---- MATERIAL SUPPLIED

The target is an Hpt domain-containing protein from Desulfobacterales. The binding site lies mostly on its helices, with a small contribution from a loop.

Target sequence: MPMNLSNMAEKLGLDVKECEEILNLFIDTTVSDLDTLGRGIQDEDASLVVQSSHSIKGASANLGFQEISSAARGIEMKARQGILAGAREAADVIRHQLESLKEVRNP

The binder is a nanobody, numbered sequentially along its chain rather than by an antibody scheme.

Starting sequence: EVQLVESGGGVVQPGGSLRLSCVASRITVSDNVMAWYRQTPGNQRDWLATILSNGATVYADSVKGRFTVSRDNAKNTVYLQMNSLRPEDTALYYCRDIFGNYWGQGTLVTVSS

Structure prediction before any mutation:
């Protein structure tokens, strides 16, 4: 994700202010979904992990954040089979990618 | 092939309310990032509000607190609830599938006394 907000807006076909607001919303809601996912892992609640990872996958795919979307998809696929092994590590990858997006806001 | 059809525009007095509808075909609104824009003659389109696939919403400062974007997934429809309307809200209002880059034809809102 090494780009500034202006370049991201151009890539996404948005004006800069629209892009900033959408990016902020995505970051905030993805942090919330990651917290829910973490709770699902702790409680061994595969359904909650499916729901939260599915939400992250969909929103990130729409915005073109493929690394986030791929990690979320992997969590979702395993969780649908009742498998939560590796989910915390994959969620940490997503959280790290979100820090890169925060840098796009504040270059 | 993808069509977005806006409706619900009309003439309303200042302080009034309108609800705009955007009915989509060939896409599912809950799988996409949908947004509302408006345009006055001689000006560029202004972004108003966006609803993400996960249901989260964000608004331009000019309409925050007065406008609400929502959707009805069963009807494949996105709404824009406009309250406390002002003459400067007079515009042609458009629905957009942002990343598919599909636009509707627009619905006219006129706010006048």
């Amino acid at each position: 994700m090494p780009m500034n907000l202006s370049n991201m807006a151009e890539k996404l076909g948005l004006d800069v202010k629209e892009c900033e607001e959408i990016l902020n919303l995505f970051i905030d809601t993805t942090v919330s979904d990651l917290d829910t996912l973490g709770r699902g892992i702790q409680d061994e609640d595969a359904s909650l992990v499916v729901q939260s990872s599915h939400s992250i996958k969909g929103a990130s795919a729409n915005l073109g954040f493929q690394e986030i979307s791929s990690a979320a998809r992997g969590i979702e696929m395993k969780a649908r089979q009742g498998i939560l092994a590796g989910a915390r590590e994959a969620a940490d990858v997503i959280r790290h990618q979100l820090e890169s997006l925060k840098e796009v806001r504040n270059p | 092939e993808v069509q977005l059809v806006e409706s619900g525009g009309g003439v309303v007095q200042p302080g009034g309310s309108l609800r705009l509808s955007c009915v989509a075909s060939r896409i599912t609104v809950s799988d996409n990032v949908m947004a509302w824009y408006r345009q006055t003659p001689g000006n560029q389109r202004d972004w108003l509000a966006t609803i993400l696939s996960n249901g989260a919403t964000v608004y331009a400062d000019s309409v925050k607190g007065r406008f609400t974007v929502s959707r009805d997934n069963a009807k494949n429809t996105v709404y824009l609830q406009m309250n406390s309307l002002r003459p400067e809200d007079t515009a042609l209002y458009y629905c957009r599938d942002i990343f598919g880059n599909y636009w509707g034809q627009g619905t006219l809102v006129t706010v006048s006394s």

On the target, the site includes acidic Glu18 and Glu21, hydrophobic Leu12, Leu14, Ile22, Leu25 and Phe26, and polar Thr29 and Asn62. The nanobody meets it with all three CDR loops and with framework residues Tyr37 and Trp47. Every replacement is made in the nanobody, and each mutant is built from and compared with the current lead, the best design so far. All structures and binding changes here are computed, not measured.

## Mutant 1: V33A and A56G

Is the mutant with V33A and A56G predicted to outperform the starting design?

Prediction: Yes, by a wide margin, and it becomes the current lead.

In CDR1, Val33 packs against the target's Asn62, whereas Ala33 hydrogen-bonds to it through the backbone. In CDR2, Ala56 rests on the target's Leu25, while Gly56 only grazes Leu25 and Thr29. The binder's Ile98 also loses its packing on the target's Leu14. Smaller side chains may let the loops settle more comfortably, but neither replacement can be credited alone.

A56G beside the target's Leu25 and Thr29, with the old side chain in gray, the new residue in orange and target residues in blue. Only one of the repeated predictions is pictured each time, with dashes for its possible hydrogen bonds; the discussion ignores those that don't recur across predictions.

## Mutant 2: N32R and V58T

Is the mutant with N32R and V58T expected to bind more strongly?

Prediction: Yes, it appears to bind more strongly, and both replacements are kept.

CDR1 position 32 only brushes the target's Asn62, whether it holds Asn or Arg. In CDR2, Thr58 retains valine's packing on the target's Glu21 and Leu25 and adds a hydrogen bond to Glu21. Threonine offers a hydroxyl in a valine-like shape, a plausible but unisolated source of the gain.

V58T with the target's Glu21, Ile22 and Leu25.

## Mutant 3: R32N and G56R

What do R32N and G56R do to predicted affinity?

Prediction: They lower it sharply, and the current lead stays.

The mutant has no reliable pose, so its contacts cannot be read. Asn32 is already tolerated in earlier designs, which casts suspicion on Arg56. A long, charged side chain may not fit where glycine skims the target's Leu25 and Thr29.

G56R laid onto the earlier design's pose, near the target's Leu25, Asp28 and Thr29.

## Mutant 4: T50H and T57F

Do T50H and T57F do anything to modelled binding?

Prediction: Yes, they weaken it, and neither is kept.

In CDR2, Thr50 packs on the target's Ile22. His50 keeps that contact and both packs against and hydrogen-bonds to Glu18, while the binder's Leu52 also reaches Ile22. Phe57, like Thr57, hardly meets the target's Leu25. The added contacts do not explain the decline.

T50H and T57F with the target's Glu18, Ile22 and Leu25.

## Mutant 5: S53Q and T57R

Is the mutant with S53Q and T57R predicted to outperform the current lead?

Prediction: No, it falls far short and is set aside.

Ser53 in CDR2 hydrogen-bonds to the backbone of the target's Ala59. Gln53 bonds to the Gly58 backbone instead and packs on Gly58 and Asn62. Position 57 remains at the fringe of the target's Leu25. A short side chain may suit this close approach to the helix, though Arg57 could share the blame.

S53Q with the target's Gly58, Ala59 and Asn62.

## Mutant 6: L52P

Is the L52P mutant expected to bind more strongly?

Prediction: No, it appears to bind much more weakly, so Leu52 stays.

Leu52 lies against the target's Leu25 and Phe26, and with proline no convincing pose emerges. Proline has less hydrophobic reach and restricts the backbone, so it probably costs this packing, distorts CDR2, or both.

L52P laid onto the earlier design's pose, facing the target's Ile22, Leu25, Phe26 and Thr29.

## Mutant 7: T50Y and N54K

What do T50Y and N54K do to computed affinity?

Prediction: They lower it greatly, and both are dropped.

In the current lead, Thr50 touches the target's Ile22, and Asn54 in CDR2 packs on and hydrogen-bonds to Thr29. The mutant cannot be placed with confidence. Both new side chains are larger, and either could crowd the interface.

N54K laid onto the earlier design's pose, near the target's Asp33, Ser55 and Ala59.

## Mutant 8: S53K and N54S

--------

#### WHAT YOU HAVE TO DO:
Going line by line, set down the data above exactly as given.

#### SOLUTION TO THE EXERCISE:
The target is an Hpt domain-containing protein from Desulfobacterales. The binding site lies mostly on its helices, with a small contribution from a loop.

Target sequence: MPMNLSNMAEKLGLDVKECEEILNLFIDTTVSDLDTLGRGIQDEDASLVVQSSHSIKGASANLGFQEISSAARGIEMKARQGILAGAREAADVIRHQLESLKEVRNP

The binder is a nanobody, numbered sequentially along its chain rather than by an antibody scheme.

Starting sequence: EVQLVESGGGVVQPGGSLRLSCVASRITVSDNVMAWYRQTPGNQRDWLATILSNGATVYADSVKGRFTVSRDNAKNTVYLQMNSLRPEDTALYYCRDIFGNYWGQGTLVTVSS

Structure prediction before any mutation:
């Protein structure tokens, strides 16, 4: 994700202010979904992990954040089979990618 | 092939309310990032509000607190609830599938006394 907000807006076909607001919303809601996912892992609640990872996958795919979307998809696929092994590590990858997006806001 | 059809525009007095509808075909609104824009003659389109696939919403400062974007997934429809309307809200209002880059034809809102 090494780009500034202006370049991201151009890539996404948005004006800069629209892009900033959408990016902020995505970051905030993805942090919330990651917290829910973490709770699902702790409680061994595969359904909650499916729901939260599915939400992250969909929103990130729409915005073109493929690394986030791929990690979320992997969590979702395993969780649908009742498998939560590796989910915390994959969620940490997503959280790290979100820090890169925060840098796009504040270059 | 993808069509977005806006409706619900009309003439309303200042302080009034309108609800705009955007009915989509060939896409599912809950799988996409949908947004509302408006345009006055001689000006560029202004972004108003966006609803993400996960249901989260964000608004331009000019309409925050007065406008609400929502959707009805069963009807494949996105709404824009406009309250406390002002003459400067007079515009042609458009629905957009942002990343598919599909636009509707627009619905006219006129706010006048």
């Amino acid at each position: 994700m090494p780009m500034n907000l202006s370049n991201m807006a151009e890539k996404l076909g948005l004006d800069v202010k629209e892009c900033e607001e959408i990016l902020n919303l995505f970051i905030d809601t993805t942090v919330s979904d990651l917290d829910t996912l973490g709770r699902g892992i702790q409680d061994e609640d595969a359904s909650l992990v499916v729901q939260s990872s599915h939400s992250i996958k969909g929103a990130s795919a729409n915005l073109g954040f493929q690394e986030i979307s791929s990690a979320a998809r992997g969590i979702e696929m395993k969780a649908r089979q009742g498998i939560l092994a590796g989910a915390r590590e994959a969620a940490d990858v997503i959280r790290h990618q979100l820090e890169s997006l925060k840098e796009v806001r504040n270059p | 092939e993808v069509q977005l059809v806006e409706s619900g525009g009309g003439v309303v007095q200042p302080g009034g309310s309108l609800r705009l509808s955007c009915v989509a075909s060939r896409i599912t609104v809950s799988d996409n990032v949908m947004a509302w824009y408006r345009q006055t003659p001689g000006n560029q389109r202004d972004w108003l509000a966006t609803i993400l696939s996960n249901g989260a919403t964000v608004y331009a400062d000019s309409v925050k607190g007065r406008f609400t974007v929502s959707r009805d997934n069963a009807k494949n429809t996105v709404y824009l609830q406009m309250n406390s309307l002002r003459p400067e809200d007079t515009a042609l209002y458009y629905c957009r599938d942002i990343f598919g880059n599909y636009w509707g034809q627009g619905t006219l809102v006129t706010v006048s006394s």

On the target, the site includes acidic Glu18 and Glu21, hydrophobic Leu12, Leu14, Ile22, Leu25 and Phe26, and polar Thr29 and Asn62. The nanobody meets it with all three CDR loops and with framework residues Tyr37 and Trp47. Every replacement is made in the nanobody, and each mutant is built from and compared with the current lead, the best design so far. All structures and binding changes here are computed, not measured.

## Mutant 1: V33A and A56G

Is the mutant with V33A and A56G predicted to outperform the starting design?

Prediction: Yes, by a wide margin, and it becomes the current lead.

In CDR1, Val33 packs against the target's Asn62, whereas Ala33 hydrogen-bonds to it through the backbone. In CDR2, Ala56 rests on the target's Leu25, while Gly56 only grazes Leu25 and Thr29. The binder's Ile98 also loses its packing on the target's Leu14. Smaller side chains may let the loops settle more comfortably, but neither replacement can be credited alone.

A56G beside the target's Leu25 and Thr29, with the old side chain in gray, the new residue in orange and target residues in blue. Only one of the repeated predictions is pictured each time, with dashes for its possible hydrogen bonds; the discussion ignores those that don't recur across predictions.

## Mutant 2: N32R and V58T

Is the mutant with N32R and V58T expected to bind more strongly?

Prediction: Yes, it appears to bind more strongly, and both replacements are kept.

CDR1 position 32 only brushes the target's Asn62, whether it holds Asn or Arg. In CDR2, Thr58 retains valine's packing on the target's Glu21 and Leu25 and adds a hydrogen bond to Glu21. Threonine offers a hydroxyl in a valine-like shape, a plausible but unisolated source of the gain.

V58T with the target's Glu21, Ile22 and Leu25.

## Mutant 3: R32N and G56R

What do R32N and G56R do to predicted affinity?

Prediction: They lower it sharply, and the current lead stays.

The mutant has no reliable pose, so its contacts cannot be read. Asn32 is already tolerated in earlier designs, which casts suspicion on Arg56. A long, charged side chain may not fit where glycine skims the target's Leu25 and Thr29.

G56R laid onto the earlier design's pose, near the target's Leu25, Asp28 and Thr29.

## Mutant 4: T50H and T57F

Do T50H and T57F do anything to modelled binding?

Prediction: Yes, they weaken it, and neither is kept.

In CDR2, Thr50 packs on the target's Ile22. His50 keeps that contact and both packs against and hydrogen-bonds to Glu18, while the binder's Leu52 also reaches Ile22. Phe57, like Thr57, hardly meets the target's Leu25. The added contacts do not explain the decline.

T50H and T57F with the target's Glu18, Ile22 and Leu25.

## Mutant 5: S53Q and T57R

Is the mutant with S53Q and T57R predicted to outperform the current lead?

Prediction: No, it falls far short and is set aside.

Ser53 in CDR2 hydrogen-bonds to the backbone of the target's Ala59. Gln53 bonds to the Gly58 backbone instead and packs on Gly58 and Asn62. Position 57 remains at the fringe of the target's Leu25. A short side chain may suit this close approach to the helix, though Arg57 could share the blame.

S53Q with the target's Gly58, Ala59 and Asn62.

## Mutant 6: L52P

Is the L52P mutant expected to bind more strongly?

Prediction: No, it appears to bind much more weakly, so Leu52 stays.

Leu52 lies against the target's Leu25 and Phe26, and with proline no convincing pose emerges. Proline has less hydrophobic reach and restricts the backbone, so it probably costs this packing, distorts CDR2, or both.

L52P laid onto the earlier design's pose, facing the target's Ile22, Leu25, Phe26 and Thr29.

## Mutant 7: T50Y and N54K

What do T50Y and N54K do to computed affinity?

Prediction: They lower it greatly, and both are dropped.

In the current lead, Thr50 touches the target's Ile22, and Asn54 in CDR2 packs on and hydrogen-bonds to Thr29. The mutant cannot be placed with confidence. Both new side chains are larger, and either could crowd the interface.

N54K laid onto the earlier design's pose, near the target's Asp33, Ser55 and Ala59.

## Mutant 8: S53K and N54S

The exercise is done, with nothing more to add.